Decision-making, and its related presumptions change when the threat becomes existential.
Deceivers with resources who abuse the public trust and its presumptions towards individuals, take advantage of societies understanding, towards destructive ends, and continue doing so regardless. They corrupt the systems meant to protect and keep destructive outcome dynamics in check usually for personal or political benefit.
The entities are not entitled to the same benefit of the doubt when they have a history of malfeasance, and lack of credibility.
This is true of anti-trust, government corruption, and government in general when you consider the many other things like Tuskegee, or what happened to the Inuit women who were involuntarily sterilized following eugenics programs in the late 60s early 70s, along with other indigenous peoples under the guise of beneficial programs promoting public health.

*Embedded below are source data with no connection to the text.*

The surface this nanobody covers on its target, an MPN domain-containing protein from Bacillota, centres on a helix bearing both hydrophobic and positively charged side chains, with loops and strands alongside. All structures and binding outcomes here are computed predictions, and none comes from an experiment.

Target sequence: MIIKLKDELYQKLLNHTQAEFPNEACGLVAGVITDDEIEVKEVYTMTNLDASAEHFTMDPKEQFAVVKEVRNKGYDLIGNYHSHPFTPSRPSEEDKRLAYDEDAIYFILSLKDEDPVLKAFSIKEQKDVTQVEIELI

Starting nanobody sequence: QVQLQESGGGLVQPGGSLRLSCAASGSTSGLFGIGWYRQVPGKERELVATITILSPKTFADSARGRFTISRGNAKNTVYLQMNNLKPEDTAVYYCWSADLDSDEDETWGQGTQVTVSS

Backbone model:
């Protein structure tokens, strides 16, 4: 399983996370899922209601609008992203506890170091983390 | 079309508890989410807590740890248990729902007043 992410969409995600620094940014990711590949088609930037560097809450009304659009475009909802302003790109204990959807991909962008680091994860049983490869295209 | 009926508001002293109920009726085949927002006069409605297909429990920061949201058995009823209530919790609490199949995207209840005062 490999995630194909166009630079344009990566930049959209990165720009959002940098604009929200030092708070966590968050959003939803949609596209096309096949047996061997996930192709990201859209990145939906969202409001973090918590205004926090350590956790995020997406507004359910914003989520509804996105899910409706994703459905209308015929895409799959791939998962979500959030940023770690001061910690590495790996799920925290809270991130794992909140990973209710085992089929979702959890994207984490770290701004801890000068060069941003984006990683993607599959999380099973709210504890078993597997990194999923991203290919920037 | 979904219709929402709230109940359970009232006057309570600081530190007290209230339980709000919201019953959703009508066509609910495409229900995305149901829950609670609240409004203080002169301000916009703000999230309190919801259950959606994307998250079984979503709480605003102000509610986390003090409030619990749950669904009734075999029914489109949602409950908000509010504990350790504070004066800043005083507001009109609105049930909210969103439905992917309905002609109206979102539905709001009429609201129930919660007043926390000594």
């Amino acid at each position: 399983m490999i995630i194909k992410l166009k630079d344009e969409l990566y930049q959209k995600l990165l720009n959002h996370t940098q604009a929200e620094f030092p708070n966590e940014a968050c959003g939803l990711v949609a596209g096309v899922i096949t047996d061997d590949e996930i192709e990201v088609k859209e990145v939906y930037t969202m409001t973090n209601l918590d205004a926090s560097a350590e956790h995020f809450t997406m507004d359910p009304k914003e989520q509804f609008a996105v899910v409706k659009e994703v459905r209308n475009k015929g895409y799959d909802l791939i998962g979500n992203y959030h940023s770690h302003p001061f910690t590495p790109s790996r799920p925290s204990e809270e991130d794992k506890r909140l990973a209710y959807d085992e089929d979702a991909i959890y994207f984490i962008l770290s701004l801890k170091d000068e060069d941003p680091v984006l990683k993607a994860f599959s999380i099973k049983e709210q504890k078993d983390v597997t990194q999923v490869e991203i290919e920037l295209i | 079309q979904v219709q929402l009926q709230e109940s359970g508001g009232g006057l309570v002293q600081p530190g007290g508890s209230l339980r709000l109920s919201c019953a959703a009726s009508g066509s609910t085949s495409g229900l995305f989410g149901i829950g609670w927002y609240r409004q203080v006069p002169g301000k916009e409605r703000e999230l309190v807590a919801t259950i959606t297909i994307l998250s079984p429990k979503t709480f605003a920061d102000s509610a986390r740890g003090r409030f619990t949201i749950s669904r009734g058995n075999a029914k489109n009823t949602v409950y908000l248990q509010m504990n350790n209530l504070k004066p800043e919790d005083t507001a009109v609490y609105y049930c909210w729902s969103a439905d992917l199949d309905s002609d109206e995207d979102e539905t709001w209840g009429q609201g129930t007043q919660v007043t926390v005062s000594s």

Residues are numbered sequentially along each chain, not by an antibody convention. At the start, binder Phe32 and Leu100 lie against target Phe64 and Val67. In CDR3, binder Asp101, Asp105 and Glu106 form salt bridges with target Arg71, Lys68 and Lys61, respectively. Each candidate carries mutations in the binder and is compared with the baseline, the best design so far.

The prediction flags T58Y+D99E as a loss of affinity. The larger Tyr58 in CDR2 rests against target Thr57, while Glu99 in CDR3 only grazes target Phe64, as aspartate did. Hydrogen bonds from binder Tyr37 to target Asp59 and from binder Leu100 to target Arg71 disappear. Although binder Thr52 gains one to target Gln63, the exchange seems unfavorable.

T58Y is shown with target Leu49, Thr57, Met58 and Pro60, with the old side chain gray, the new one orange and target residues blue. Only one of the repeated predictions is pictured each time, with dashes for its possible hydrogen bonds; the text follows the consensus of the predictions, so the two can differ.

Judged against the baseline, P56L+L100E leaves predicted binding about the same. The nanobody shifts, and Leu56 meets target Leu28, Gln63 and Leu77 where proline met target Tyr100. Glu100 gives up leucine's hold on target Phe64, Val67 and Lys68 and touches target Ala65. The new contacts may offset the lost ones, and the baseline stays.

You can see just how well fines do in curbing corruption like JPM's silver manipulation over a decade, or Egg price fixing over the past 10 years, or medical equipment providers who have defects that kill patients, and then claim they fix them falsely (in bad faith).
There is a point where you cannot presume innocence, especially with regards to non-person entities (like corporations), who will pay the fine and continue business as usual passing the cost on.
Eventually you hit a critical saturation point where the presumption and benefit of the doubt must necessarily flip.
When related systems break enough, there is a point where people realize the rule of law has failed, and consider alternatives like the brass verdict, and act on it.
These are not good things, but they happen when the dynamics to correct fail as a whole. When people start objectively finding foundational violations, it becomes and is a societal existential threat and should be treated as such.
Failure to react from that point forward then becomes opting out of continued survival, which is well beyond any considered point of absurdity.
Evil is blind to the natural destructive consequences it creates, and sometimes evil needs killing just as it did with the Nazi's.
When the rule of law can no longer fulfill the obligations under social contract, and act as a non-violent conflict resolution, the alternative is natural law and chaos, and it is something that no good person would wish on anyone.
It's one thing to not trust some entity and say they do bad things a lot, or to assume they're being evil in certain areas where they have established motives and patterns.
It's quite another to be so general about it that if a single person flippantly accuses them of basically anything you start off believing it. That's going too far and leads to some ridiculous early conclusions.
There is no issue of people projecting bad intention into conservatives or Trump. There is opposite issue - people excusing them forever with increasingly implausible explanations.